Nor is this the time to open new bank accounts (not tied to an existing lender agreement) and squirrel away dollars for a secret war chest. Credibility will be lost.
It is also important to be flexible, nimble and ready to adapt and evolve at a moment’s notice. Closely monitor market trends. Keep them in perspective, especially stock market gyrations. The S&P 500 might be indicating the emergence of a bull market; but is it just a sucker’s rally or the beginning of something else?
Thou Shalt Not
While there are absolutely best practices for these times, what should companies and business owners not be doing? We’ve talked about not hiding information or embarking on a strategy that the bank is not made aware of. Here are a few additional areas to consider:
- Mergers & Acquisitions: Thinking of taking action? Don’t act too hastily. Even when under intense financial pressure, you need some type of “face time” to look a potential partner or acquirer/acquiree in the eye. Can you trust someone you have perhaps only met virtually or on a call? Slow down until you can actually sit down across the table from someone and really hash things out, understanding that this may be weeks out.

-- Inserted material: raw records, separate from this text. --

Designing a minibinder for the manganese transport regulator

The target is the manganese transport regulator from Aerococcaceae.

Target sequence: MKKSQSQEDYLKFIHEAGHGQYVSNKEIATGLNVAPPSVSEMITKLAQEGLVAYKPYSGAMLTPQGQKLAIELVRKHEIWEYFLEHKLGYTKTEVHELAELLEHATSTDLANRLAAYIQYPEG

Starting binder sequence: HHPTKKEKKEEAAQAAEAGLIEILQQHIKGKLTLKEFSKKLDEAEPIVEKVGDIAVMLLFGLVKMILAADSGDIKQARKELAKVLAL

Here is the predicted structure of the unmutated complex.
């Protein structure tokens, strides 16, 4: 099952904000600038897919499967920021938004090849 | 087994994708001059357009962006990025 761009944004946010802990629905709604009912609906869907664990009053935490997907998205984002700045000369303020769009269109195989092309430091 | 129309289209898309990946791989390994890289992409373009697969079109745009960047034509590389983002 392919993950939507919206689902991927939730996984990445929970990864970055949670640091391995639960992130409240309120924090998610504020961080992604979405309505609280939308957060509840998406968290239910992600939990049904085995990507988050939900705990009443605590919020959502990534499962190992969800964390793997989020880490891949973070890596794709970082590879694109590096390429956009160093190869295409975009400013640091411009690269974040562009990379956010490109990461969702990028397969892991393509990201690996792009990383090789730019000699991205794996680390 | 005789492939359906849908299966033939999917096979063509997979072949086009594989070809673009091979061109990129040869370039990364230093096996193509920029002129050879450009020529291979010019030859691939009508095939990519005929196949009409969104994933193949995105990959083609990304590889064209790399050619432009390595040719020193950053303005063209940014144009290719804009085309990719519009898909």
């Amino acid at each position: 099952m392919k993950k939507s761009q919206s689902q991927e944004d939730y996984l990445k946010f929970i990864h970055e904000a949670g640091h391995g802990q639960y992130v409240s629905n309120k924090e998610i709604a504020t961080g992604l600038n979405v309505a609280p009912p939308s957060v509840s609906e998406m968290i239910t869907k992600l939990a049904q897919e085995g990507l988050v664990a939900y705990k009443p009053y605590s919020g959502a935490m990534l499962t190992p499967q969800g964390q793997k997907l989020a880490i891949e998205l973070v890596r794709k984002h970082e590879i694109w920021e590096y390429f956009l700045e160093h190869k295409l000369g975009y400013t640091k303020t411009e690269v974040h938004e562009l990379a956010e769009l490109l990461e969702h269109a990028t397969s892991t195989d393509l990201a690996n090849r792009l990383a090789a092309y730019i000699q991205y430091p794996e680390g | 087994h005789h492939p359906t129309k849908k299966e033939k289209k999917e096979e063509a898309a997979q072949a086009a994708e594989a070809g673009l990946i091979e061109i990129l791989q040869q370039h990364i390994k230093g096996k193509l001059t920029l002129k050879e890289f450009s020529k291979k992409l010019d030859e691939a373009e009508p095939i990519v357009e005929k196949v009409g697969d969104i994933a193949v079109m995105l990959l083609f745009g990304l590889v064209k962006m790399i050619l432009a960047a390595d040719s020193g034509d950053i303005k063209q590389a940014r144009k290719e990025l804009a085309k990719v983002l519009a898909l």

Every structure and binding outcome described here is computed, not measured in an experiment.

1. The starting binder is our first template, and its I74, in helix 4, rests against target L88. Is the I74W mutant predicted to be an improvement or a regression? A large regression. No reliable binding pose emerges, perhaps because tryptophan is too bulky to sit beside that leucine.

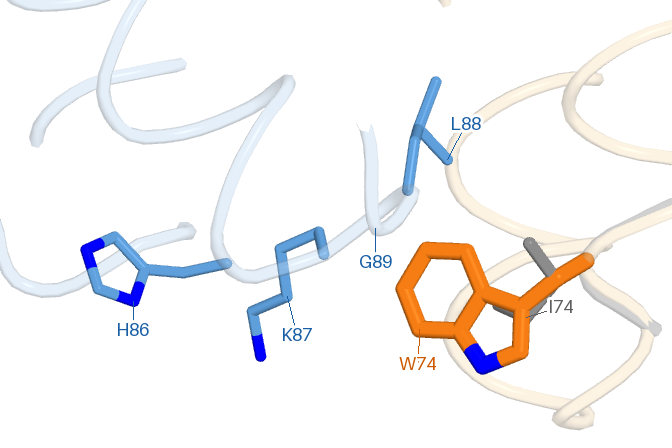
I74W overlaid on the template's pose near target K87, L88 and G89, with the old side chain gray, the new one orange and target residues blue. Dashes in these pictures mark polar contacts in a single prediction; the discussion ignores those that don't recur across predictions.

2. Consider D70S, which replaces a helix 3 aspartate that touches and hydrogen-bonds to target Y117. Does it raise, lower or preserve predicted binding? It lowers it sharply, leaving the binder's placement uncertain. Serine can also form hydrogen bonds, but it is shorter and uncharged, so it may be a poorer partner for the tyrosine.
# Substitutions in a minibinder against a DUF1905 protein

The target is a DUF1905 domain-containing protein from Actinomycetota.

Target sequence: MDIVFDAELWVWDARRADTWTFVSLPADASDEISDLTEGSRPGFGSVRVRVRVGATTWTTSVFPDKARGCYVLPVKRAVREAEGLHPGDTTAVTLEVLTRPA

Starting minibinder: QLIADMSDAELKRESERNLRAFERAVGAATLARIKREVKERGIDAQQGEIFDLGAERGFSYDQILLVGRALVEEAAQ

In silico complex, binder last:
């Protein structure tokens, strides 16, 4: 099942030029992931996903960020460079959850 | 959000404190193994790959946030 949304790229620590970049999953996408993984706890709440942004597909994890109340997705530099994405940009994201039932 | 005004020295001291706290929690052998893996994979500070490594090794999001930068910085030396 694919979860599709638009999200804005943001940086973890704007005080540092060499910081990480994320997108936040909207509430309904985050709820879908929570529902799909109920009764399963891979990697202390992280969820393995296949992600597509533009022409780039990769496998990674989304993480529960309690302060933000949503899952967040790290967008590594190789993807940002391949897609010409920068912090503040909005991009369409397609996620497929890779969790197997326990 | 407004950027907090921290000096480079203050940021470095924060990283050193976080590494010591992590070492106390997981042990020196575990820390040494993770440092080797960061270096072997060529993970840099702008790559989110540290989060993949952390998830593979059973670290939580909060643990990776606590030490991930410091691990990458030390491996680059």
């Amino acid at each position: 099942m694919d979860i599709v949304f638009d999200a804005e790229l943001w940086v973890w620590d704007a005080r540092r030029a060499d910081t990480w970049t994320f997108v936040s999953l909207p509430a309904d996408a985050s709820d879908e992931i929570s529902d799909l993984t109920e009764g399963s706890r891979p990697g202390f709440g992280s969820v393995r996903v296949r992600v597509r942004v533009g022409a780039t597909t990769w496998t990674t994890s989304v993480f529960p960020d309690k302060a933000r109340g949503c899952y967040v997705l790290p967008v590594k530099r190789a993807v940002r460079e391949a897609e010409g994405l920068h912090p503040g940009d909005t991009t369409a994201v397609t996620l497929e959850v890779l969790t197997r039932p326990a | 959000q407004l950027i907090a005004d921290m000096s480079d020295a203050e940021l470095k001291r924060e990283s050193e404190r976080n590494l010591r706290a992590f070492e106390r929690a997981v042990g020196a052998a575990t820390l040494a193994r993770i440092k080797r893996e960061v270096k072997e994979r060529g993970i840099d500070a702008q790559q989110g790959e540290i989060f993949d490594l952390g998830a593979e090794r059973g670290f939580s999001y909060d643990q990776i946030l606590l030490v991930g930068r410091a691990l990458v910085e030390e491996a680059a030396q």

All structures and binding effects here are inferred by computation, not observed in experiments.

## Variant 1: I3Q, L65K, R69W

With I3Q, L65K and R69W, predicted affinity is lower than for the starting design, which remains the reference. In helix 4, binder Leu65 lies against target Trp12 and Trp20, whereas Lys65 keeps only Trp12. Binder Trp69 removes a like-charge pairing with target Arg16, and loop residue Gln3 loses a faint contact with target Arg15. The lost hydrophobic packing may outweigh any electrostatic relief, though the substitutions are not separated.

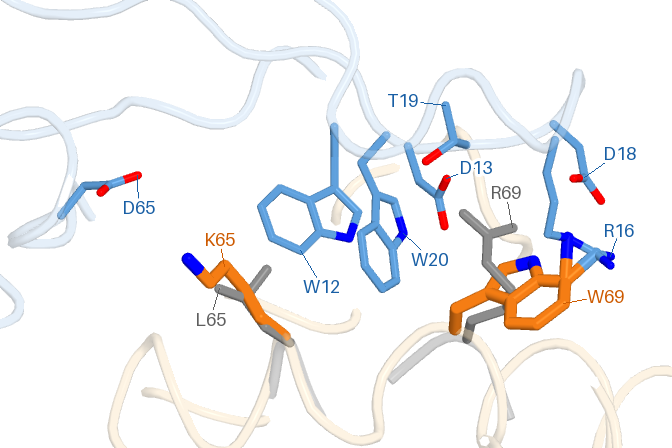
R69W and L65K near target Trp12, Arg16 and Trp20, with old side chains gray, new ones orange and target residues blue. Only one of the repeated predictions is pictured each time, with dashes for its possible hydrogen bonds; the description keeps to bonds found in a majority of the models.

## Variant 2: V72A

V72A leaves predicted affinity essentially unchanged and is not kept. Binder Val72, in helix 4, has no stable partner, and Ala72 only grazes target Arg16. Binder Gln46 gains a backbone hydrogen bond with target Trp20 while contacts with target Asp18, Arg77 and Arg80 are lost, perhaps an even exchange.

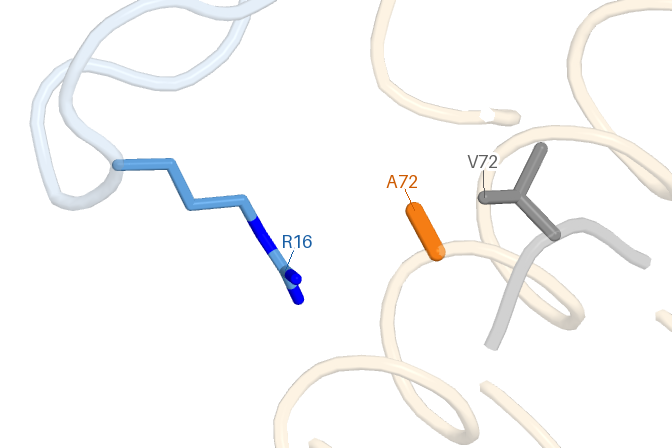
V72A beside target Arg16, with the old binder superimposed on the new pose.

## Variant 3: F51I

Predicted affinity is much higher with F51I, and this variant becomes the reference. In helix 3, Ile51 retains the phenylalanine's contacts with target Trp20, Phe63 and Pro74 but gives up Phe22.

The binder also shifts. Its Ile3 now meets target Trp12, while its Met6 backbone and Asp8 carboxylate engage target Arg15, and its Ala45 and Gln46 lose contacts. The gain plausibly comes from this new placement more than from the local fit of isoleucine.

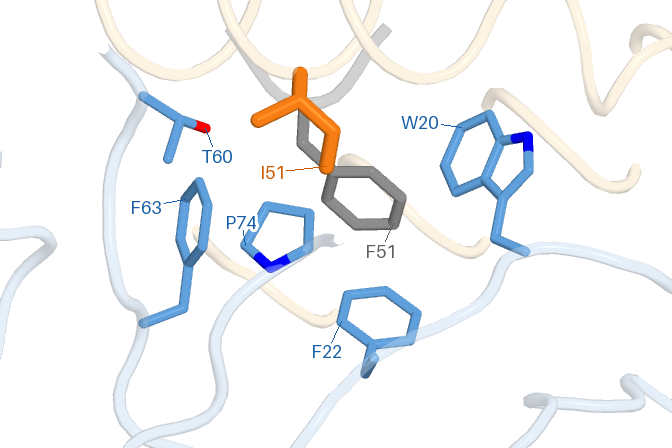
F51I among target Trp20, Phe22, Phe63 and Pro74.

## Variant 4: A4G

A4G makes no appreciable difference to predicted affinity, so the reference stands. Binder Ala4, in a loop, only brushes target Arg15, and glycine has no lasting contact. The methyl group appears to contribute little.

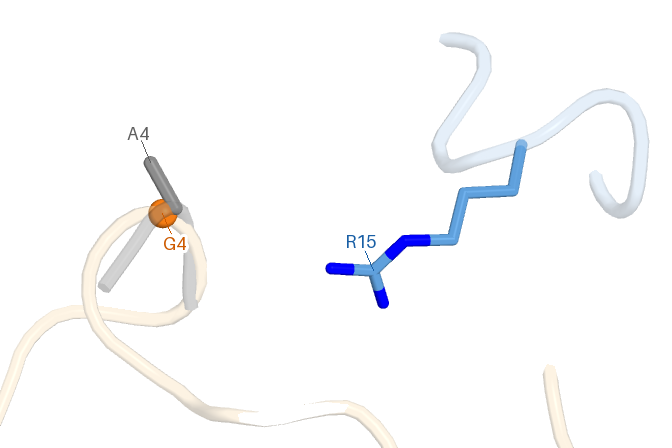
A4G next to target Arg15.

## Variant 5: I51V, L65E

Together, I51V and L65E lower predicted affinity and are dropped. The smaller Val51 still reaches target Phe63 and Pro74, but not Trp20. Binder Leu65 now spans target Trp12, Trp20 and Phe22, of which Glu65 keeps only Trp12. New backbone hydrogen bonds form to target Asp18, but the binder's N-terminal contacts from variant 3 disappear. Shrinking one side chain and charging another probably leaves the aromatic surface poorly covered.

- Major Projects/Capital Expenditures: Again, slow down and consider all factors carefully when contemplating a big commitment that would cause a cash outflow. This also dovetails with valuation issues as valuing any transaction is very difficult in today’s marketplace. Patience is a virtue. So is being cautious and prudent – and your lenders will appreciate it.
- Risk Management: Don’t rest on laurels here. A big part of risk management is your insurance so check your insurance policies. You could have business interruption benefits coming. Are certain policy premiums based on business activity that might be reduced? Have you recently sold off particular assets that no longer need to be insured? Check the paperwork and the fine print.
- The “Day-to-Day”: It is easy – perhaps even human nature – to fall back into a rigid routine as a way of coping with stress and crisis. Don’t do it. Now is the time for leadership, including CEOs, CFOs and controllers, to devote more time (perhaps 25-50 percent) to seeking creative ways to stay informed and, in turn, work to live another day. Stay informed – including the shifting developments on what our Federal, State and local governments are saying, doing and mandating.
At the same, time, be even more attentive to the nuts and bolts of the day to day. Make sure your numbers are accurate and the books are solid. And if that means taking extra time to make sure all receivables are collected and there are no surprises, then take it. Used to relying on emails? Pick up the phone. Used to bi-weekly meetings? Make them weekly or even daily if necessary. Move beyond your comfort zone – even consider talking to your competition – to seek out additional perspectives and bounce ideas around.
There is an old adage that says: “People want to do business with people they know and trust.” Today, it could not be more apropos. If you have not in a while, dust off the old tenets and “tried and trues” of commerce and operational strategy and let them form a strong foundation on which to build new approaches and creative thinking.
We will get through this. But before we can come out of more possible government-imposed isolation, we must embrace change and an openness to pivoting and evolution. That is the real key to survival.